Quando si applica la marca da bollo da 16 euro? Quali sono i documenti cui occorre apporre la marca da bollo da 16 euro?

Ecco l’elenco completo dei casi in cui la legge prevede l’apposizione della marca da bollo da 16 euro:

  • atti rogati o autenticati da un notaio o altro pubblico ufficiale;
  • le scritture private contenenti convenzioni anche unilaterali che regolino rapporti giuridici di qualsiasi specie;
  • istanze, memorie, ricorsi, dirette agli organi dell’amministrazione dello Stato e degli enti pubblici territoriali tendenti ad ottenere rilasci di certificati, cioè provvedimenti amministrativi.

Bollo 16 euro: quando non si applica?

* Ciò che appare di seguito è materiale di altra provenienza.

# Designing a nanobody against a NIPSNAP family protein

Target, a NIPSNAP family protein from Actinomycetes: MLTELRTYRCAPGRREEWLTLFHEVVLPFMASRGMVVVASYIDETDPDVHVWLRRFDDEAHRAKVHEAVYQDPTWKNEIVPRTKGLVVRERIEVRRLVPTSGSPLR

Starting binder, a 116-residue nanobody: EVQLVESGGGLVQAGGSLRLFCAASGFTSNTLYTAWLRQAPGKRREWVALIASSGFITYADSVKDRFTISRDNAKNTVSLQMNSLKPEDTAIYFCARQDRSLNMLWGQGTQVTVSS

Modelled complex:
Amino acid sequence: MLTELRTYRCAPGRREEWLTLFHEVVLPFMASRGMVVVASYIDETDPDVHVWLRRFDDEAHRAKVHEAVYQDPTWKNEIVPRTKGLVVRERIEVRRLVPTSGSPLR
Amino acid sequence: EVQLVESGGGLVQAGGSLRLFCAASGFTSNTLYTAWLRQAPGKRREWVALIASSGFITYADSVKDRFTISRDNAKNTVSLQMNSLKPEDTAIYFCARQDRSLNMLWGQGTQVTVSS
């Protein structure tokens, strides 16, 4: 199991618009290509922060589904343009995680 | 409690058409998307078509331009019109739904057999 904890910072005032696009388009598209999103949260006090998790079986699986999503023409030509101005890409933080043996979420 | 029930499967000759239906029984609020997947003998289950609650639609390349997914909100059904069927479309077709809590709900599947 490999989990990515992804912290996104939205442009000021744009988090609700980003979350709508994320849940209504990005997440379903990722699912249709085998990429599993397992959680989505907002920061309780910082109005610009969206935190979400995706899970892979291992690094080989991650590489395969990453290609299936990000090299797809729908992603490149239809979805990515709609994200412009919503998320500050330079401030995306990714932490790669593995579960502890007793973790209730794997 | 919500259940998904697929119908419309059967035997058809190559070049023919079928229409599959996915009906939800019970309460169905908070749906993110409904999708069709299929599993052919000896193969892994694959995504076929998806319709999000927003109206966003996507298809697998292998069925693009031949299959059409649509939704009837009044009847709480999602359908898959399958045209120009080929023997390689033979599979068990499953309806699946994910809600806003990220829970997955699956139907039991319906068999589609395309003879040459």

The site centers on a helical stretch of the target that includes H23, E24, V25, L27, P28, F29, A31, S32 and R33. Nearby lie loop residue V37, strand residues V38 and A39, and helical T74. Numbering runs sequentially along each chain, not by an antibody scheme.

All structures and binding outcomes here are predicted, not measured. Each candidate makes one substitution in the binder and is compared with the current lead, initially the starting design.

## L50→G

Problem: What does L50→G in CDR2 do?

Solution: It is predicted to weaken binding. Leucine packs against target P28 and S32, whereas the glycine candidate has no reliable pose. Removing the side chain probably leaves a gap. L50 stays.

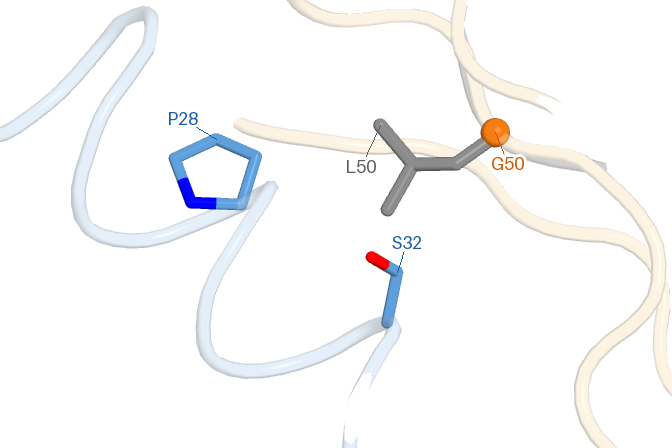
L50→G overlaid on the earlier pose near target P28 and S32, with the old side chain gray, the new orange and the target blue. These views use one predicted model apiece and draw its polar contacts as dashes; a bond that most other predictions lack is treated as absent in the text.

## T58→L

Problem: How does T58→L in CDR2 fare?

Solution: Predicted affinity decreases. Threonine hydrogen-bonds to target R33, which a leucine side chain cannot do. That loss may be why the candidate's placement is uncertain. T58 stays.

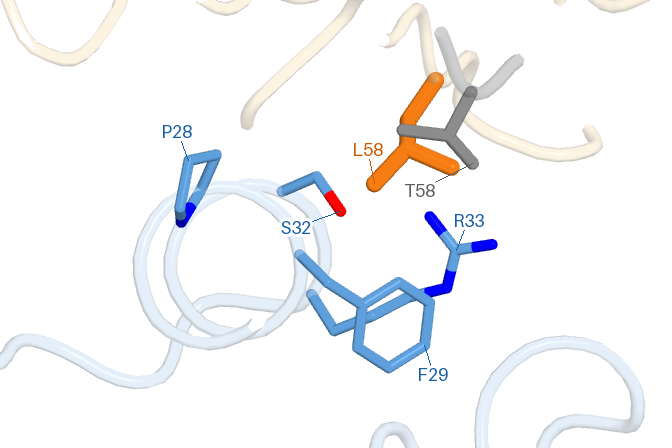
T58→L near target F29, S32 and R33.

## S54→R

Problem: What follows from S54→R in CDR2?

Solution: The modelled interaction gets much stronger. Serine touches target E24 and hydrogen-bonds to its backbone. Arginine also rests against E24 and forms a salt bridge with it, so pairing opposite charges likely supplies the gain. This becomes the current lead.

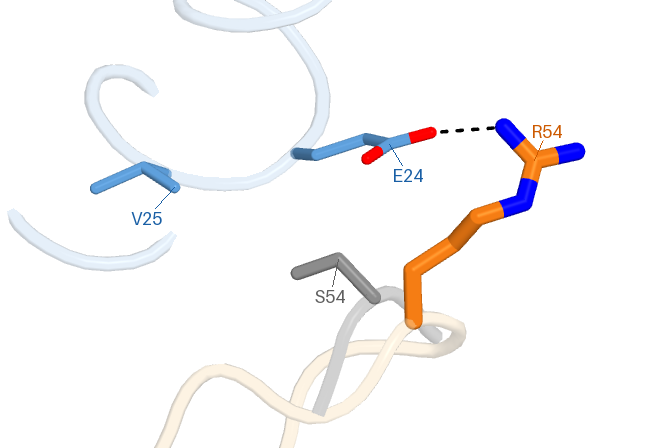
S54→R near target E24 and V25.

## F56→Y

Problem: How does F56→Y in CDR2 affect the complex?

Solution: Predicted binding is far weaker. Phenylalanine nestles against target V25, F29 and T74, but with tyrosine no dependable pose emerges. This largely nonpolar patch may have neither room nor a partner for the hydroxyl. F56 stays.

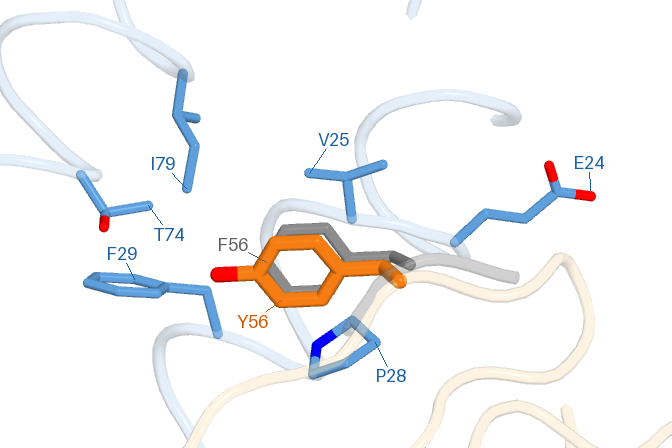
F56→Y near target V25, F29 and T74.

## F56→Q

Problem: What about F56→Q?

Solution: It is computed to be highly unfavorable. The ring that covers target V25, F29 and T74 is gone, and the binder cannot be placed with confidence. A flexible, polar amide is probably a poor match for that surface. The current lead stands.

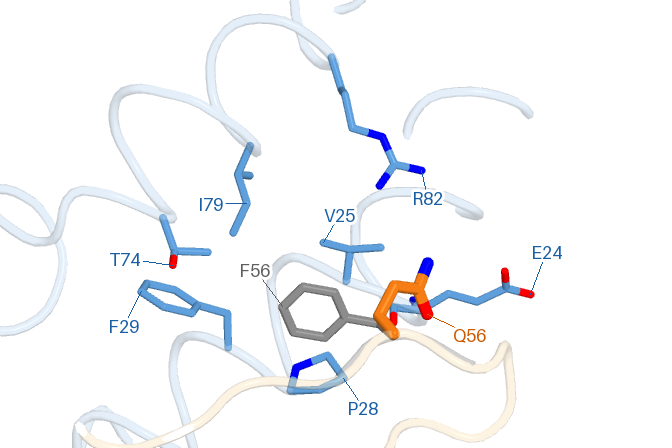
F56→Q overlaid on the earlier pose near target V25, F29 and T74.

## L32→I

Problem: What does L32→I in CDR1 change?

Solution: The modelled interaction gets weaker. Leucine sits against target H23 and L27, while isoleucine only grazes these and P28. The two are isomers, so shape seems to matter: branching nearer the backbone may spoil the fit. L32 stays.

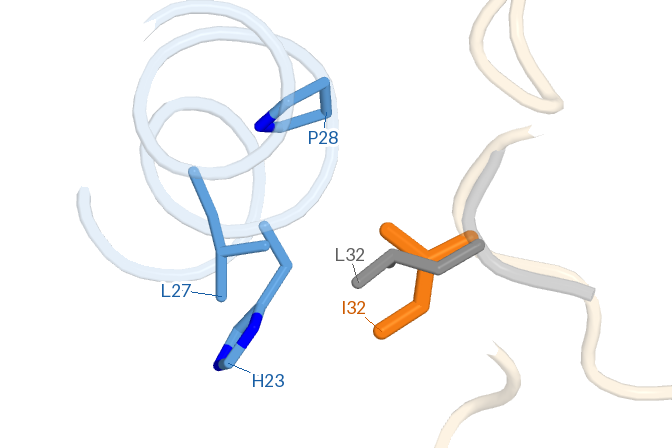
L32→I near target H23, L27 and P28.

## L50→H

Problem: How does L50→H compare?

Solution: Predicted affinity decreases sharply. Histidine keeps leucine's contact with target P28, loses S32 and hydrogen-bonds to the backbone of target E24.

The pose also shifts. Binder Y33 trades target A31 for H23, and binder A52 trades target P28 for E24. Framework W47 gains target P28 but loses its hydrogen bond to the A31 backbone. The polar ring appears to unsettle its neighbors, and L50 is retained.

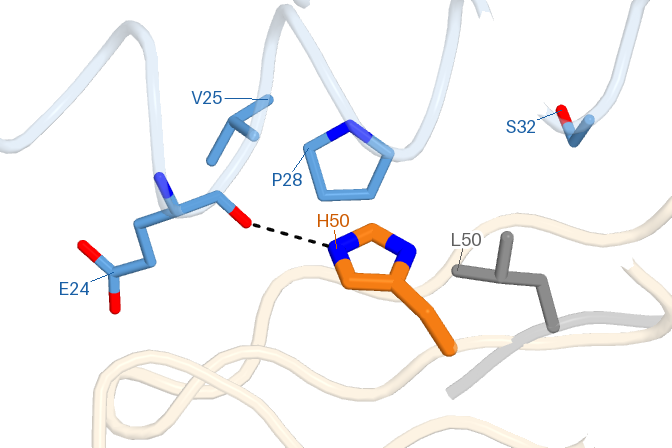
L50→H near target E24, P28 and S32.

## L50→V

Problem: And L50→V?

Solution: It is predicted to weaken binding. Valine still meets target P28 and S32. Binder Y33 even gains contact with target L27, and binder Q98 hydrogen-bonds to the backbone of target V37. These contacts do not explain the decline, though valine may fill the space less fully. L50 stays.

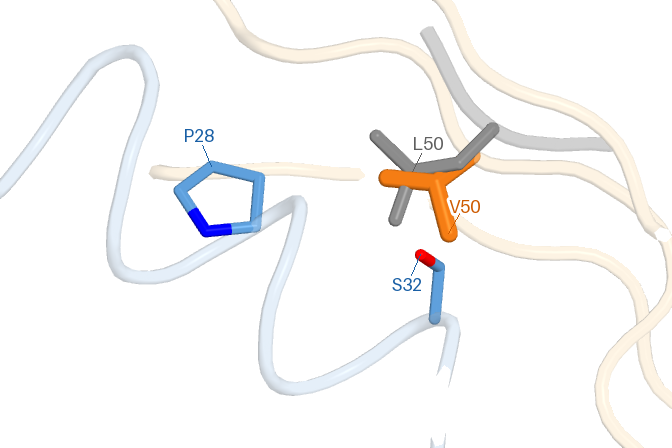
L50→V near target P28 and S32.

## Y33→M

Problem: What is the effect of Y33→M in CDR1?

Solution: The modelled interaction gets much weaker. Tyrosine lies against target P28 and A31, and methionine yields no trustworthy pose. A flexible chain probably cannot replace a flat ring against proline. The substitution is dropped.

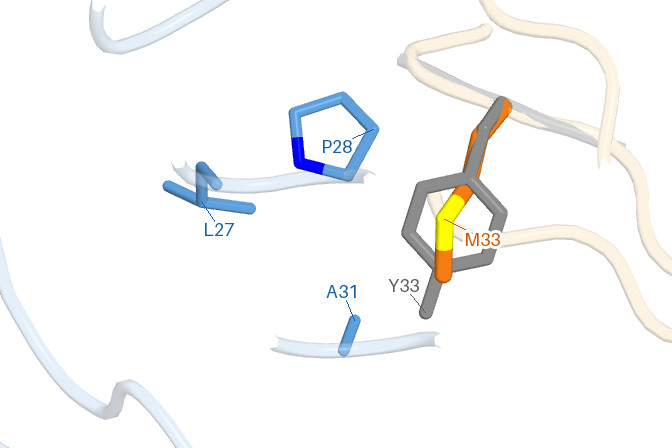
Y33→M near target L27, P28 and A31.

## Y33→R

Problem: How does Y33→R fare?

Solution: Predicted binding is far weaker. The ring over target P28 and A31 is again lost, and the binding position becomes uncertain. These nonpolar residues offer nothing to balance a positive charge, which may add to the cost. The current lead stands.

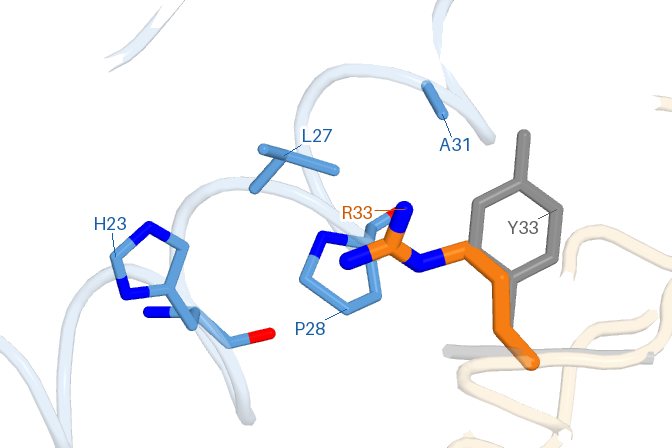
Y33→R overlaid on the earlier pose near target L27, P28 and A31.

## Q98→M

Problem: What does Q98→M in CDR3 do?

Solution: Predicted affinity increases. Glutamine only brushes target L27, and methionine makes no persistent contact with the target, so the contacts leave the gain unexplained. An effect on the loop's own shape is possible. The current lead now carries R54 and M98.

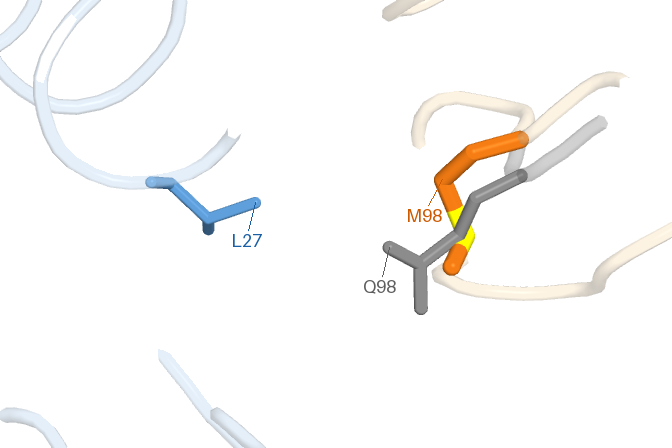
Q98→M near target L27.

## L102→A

Casi e soggetti esenti

La marca da bollo da 16 euro non è dovuta nelle seguenti situazioni:

  • l’importo indicato sul documento è inferiore a 77,47 euro;
  • si tratta di quote associative e contributi liberali/donazioni ad associazioni politiche, sindacali e di categoria, religiose, assistenziali, culturali e sportive (D.P.R. 26 ottobre 1972, n. 642);
  • l’importo è assoggettato all’Iva;
  • il documento è già assoggettato ad imposta di bollo o esente per legge.

La marca da bollo da 16 euro non è dovuta, inoltre, dai seguenti soggetti esclusi:

  • onlus iscritte all’apposita Anagrafe presso l’Agenzia delle Entrate;
  • associazioni di volontariato iscritte al Registro regionale del Volontariato (L.266/91);
  • federazioni sportive e Enti di promozione sportiva riconosciuti dal Coni.

Bollo 16 euro: può essere rimborsato?

Spesso i contribuenti si chiedono se l’erronea applicazione della marca da bollo da 2 e/o 16 euro su un documento possa essere rimborsata.

La risposta è negativa: l’articolo 37 del d.p.r. 642/1972 (principale riferimento normativo sulla marca da bollo) prevede l’esclusione del rimborso delle marche da bollo.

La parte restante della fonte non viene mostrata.